From a new study by Baylor University:

In any given congregation with 400 adult members, seven women on average have been victims of clergy sexual misconduct since they turned 18, a new national study reveals.

“… we were surprised it is so prevalent across all denominations, all religions, all faith groups, all across the country,” said lead researcher Diana Garland… “Clergy sexual misconduct is no respecter of denominations.”

The study revealed that more than 3 percent of adult women who had attended a church in the past month reported that a religious leader had made sexual advances to them. Research found that 92 percent of those sexual advances were made in secret, and 67 percent of the offenders were married to someone else.
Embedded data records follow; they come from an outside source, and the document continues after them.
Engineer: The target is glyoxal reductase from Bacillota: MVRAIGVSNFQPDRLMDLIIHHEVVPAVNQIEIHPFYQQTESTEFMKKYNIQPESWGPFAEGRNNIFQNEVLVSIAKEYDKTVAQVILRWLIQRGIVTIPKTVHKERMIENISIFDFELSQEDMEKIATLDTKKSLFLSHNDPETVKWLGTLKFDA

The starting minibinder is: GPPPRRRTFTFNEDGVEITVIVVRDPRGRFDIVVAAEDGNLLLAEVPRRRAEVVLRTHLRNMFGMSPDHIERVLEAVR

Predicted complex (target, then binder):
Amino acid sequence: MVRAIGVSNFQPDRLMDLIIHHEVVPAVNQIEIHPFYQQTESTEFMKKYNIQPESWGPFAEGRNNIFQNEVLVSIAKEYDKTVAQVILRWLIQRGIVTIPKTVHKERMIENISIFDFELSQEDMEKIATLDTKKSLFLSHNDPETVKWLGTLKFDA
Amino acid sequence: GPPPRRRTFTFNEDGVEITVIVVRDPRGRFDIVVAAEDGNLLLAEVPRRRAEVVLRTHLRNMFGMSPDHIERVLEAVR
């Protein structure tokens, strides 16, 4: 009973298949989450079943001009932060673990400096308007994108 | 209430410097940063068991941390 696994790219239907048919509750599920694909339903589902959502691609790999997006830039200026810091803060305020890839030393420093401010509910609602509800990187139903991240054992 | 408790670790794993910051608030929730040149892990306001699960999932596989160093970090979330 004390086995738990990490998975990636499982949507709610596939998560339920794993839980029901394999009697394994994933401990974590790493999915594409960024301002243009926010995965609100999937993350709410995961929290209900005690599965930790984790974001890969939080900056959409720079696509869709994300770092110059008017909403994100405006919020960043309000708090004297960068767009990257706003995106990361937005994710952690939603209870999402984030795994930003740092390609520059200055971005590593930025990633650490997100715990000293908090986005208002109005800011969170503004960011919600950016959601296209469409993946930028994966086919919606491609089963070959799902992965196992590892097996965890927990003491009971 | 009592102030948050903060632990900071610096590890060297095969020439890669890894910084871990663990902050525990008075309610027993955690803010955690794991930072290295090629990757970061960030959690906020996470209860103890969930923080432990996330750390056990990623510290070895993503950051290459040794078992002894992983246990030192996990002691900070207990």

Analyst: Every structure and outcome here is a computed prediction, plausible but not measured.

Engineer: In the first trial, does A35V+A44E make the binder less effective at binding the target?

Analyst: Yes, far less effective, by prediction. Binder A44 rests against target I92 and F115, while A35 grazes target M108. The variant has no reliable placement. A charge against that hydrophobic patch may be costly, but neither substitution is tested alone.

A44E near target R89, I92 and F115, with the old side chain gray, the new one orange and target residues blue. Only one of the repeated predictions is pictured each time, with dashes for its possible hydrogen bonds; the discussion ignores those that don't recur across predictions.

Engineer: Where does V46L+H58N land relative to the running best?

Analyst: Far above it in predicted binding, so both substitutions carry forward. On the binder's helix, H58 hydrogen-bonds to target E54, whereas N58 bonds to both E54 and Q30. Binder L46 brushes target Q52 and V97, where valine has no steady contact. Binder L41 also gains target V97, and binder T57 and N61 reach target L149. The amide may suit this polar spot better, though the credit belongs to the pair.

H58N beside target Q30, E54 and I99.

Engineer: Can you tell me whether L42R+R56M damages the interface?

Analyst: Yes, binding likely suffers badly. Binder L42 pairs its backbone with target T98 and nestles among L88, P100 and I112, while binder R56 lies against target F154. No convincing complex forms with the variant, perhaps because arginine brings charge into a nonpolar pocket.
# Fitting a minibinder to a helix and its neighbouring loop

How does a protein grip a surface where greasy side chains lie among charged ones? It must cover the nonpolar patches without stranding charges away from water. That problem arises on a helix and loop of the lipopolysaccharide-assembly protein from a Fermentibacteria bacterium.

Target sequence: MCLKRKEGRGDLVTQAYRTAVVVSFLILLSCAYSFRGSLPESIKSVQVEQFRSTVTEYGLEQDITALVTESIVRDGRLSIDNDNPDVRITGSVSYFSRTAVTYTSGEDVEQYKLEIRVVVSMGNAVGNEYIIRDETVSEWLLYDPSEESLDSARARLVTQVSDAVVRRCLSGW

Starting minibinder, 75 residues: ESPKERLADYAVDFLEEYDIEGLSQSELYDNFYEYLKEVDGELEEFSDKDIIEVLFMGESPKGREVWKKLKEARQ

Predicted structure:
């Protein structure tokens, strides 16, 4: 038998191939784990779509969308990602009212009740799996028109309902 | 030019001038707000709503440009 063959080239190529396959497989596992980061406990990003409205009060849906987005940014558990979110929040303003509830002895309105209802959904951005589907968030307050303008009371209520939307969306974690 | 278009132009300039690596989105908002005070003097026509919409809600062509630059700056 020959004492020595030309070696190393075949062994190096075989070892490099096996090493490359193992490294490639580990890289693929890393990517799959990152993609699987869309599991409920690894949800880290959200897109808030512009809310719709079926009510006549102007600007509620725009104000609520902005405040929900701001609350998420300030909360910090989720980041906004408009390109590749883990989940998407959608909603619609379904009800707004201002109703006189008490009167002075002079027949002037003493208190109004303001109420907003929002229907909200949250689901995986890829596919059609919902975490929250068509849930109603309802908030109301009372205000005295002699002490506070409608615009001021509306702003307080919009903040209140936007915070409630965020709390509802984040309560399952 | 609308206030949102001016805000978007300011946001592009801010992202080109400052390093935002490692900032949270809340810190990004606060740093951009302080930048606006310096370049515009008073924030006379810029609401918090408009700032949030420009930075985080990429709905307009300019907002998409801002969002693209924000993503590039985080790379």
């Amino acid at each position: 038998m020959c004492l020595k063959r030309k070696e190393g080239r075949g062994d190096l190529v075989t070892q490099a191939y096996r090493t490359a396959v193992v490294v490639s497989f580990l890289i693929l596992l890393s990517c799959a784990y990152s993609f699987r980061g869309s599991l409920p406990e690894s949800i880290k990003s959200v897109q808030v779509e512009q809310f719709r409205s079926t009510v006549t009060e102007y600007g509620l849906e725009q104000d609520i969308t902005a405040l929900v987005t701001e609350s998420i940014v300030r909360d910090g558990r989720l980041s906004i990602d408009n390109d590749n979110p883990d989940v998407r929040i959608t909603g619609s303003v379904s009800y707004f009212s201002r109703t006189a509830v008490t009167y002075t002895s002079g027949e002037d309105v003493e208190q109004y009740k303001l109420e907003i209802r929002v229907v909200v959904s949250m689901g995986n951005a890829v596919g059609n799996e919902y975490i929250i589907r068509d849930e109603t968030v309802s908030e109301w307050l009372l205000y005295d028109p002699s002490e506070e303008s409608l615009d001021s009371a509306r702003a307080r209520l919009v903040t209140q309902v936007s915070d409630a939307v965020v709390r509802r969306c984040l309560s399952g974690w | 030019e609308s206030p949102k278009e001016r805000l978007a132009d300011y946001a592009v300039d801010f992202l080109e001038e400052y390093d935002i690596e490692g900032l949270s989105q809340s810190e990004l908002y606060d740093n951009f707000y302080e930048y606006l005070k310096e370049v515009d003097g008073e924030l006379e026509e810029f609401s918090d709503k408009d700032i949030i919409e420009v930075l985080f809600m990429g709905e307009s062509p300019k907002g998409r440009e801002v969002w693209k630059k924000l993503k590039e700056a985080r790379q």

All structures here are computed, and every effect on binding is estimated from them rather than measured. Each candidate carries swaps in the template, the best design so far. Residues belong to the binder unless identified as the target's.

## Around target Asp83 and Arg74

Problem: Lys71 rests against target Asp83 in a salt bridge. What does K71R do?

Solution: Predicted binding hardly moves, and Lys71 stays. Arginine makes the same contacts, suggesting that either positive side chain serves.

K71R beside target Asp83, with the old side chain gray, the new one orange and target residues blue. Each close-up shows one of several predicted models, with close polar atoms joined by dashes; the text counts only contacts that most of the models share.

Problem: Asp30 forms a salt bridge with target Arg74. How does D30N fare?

The full study has not been published yet, but I’m curious how “sexual advance” was  defined for the purposes of the study.  The study also mentions the “culture of niceness” prevalent in churches.  One wonders if a number of the perceived advances were indeed so cut and dry.  Of course, we often don’t know our own motivations.  A scientific study can’t reveal the complexities of such interactions.  How often could a simple compliment be construed as an advance?  It is not difficult to imagine legitimate pastoral concern being (intentionally or otherwise) perverted into a flirtatious encounter.  I don’t mean to be overly apologetic.  This study just makes all clergy, across the board, come off a little too predatory.

Of course, it is fascinating that this holds across all denominations and religions.  I don’t know if this should take wind out of the sails of those who insist that Catholic clergy abuse is due to the celibate lifestyle.  It seems that we’re all sexually out of control.  As persons and clergy, we have been so formed (read: malformed) by a hyper-sexualized culture that we cannot even control ourselves among those whose spiritual care we are to direct.

Just this week I was at a local gas station, and realized that the $.75 machine in the men’s bathroom, in addition to the usual assortment of contraceptives, was also advertising XXX photos for sale.  I know this is not moral, and I’m not even sure it’s legal.  But unfortunately, it is no longer surprising.

The Fathers of the Church would be horrified at our distorted notion of freedom.  What we call freedom, they would rightly call slavery to our basest impulses.